Filmes que podem ser úteis antes de narrar o cenário:
O Nevoeiro (The Mist/2007), no qual um grupo de pessoas fica preso em um ambiente confinado tendo de lidar com algo aterrorizante que está do lado de fora. Melhor ainda, o filme fornece indícios de como o confinamento e o contato forçado com outras pessoas em meio a uma situação assustadora pode transformar pessoas gentis em verdadeiros monstros.
Identidade (Identity/2003), onde um grupo de pessoas acaba ficando isolado durante uma tempestade em um motel de beira de estrada com um assassino à solta. Ótimo para pegar ideias sobre a tempestade e estabelecer a dinâmica entre personagens.
Os Outros (The Others/2001), não propriamente pelo roteiro que é bem diferente, mas pela proposta de suspense esmagador sem mostrar efetivamente nada, mas deixando no ar uma sensação de estranheza e constante ameaça.
Madrugada dos Mortos (Dawn of the Dead/2004), mais um filme de pessoas forçadas a se esconder em um lugar para se proteger do que existe lá for. Embora seja um filme de zumbis, é fácil transferir alguns elementos vistos nele para sua sessão. É interessante também para compor a personalidade dos NPCs.
Contos e Literatura
Considere ler "A Cor que caiu do Céu", uma das histórias mais clássicas de H.P. Lovecraft que pode ceder várias dicas de como descrever o comportamento de uma criatura alienígena.
Embora não seja necessário, é interessante ler "Horror em Red Hook", sobretudo para quem considerar inserir o Culto novaiorquino em seu cenário.
Bom é isso, minhas ponderações a respeito do cenário Luz Morta.
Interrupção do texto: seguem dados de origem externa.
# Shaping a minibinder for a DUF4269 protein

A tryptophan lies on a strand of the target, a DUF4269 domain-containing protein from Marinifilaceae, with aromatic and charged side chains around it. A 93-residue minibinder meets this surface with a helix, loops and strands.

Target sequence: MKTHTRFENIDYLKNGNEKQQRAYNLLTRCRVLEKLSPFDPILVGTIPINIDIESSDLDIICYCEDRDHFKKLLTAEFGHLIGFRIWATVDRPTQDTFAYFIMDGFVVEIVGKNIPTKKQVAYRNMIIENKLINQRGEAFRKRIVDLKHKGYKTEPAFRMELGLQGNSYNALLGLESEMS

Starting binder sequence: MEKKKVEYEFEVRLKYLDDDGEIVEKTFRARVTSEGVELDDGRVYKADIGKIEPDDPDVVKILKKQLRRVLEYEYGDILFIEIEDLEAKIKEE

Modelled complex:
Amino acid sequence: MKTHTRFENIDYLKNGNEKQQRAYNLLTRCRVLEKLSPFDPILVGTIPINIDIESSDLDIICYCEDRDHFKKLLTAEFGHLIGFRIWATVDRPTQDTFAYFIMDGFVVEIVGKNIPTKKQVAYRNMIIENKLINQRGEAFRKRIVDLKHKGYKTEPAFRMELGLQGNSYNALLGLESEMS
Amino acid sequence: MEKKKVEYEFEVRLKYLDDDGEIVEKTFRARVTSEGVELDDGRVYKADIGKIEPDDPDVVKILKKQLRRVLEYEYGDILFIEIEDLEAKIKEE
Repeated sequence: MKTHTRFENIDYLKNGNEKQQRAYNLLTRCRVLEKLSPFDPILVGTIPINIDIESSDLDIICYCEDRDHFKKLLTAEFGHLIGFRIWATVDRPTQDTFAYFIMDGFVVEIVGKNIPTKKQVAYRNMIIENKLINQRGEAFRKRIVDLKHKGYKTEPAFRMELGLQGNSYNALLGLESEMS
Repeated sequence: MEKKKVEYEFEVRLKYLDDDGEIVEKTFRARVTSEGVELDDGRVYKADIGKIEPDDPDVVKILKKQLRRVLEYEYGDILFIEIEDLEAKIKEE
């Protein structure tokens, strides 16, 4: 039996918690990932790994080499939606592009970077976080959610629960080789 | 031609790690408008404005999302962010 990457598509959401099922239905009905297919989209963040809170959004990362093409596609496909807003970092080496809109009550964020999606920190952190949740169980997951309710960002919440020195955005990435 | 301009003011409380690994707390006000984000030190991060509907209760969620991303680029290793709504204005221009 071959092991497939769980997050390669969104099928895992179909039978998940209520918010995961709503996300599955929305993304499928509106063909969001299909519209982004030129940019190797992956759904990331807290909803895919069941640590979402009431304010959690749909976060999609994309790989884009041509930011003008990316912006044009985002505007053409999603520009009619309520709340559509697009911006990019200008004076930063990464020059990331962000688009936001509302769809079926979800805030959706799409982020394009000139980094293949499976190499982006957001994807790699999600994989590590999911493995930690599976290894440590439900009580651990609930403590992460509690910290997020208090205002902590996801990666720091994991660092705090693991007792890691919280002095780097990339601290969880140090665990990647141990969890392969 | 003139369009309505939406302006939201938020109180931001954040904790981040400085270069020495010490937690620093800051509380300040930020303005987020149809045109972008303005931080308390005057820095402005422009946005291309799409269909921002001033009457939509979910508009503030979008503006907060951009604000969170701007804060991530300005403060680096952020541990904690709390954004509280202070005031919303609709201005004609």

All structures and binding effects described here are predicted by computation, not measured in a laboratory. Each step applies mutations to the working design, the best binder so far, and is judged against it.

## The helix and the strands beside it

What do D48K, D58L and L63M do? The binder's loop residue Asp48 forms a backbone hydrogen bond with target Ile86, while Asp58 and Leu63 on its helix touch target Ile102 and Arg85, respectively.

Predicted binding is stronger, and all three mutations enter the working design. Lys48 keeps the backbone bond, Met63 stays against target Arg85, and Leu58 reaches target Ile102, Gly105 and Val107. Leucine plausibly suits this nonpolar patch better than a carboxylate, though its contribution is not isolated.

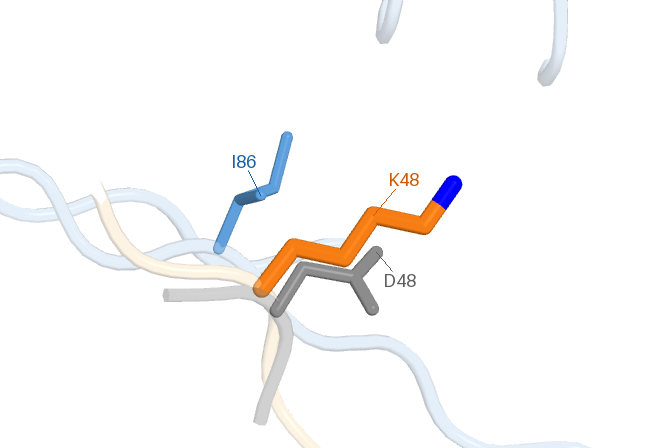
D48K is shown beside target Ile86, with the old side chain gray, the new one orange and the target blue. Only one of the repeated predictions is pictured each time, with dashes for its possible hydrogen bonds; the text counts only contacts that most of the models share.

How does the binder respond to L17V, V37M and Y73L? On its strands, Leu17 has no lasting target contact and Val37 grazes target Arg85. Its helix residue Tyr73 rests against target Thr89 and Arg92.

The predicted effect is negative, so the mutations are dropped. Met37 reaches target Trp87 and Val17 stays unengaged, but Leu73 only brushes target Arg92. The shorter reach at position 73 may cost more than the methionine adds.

Por fim, os Handouts adicionais citados neste texto, bem como os personagens que criei para a aventura estarão disponíveis em um link no Mundo Tentacular breve. Quem quiser pode usá-los a vontade para começar a jogar imediatamente.
Adoraria ler nos comentários a respeito de Guardiões que narraram essa aventura e qual foi a impressão a respeito. Fiquem à vontade para fazê-lo e nos vemos em uma próxima Adaptação.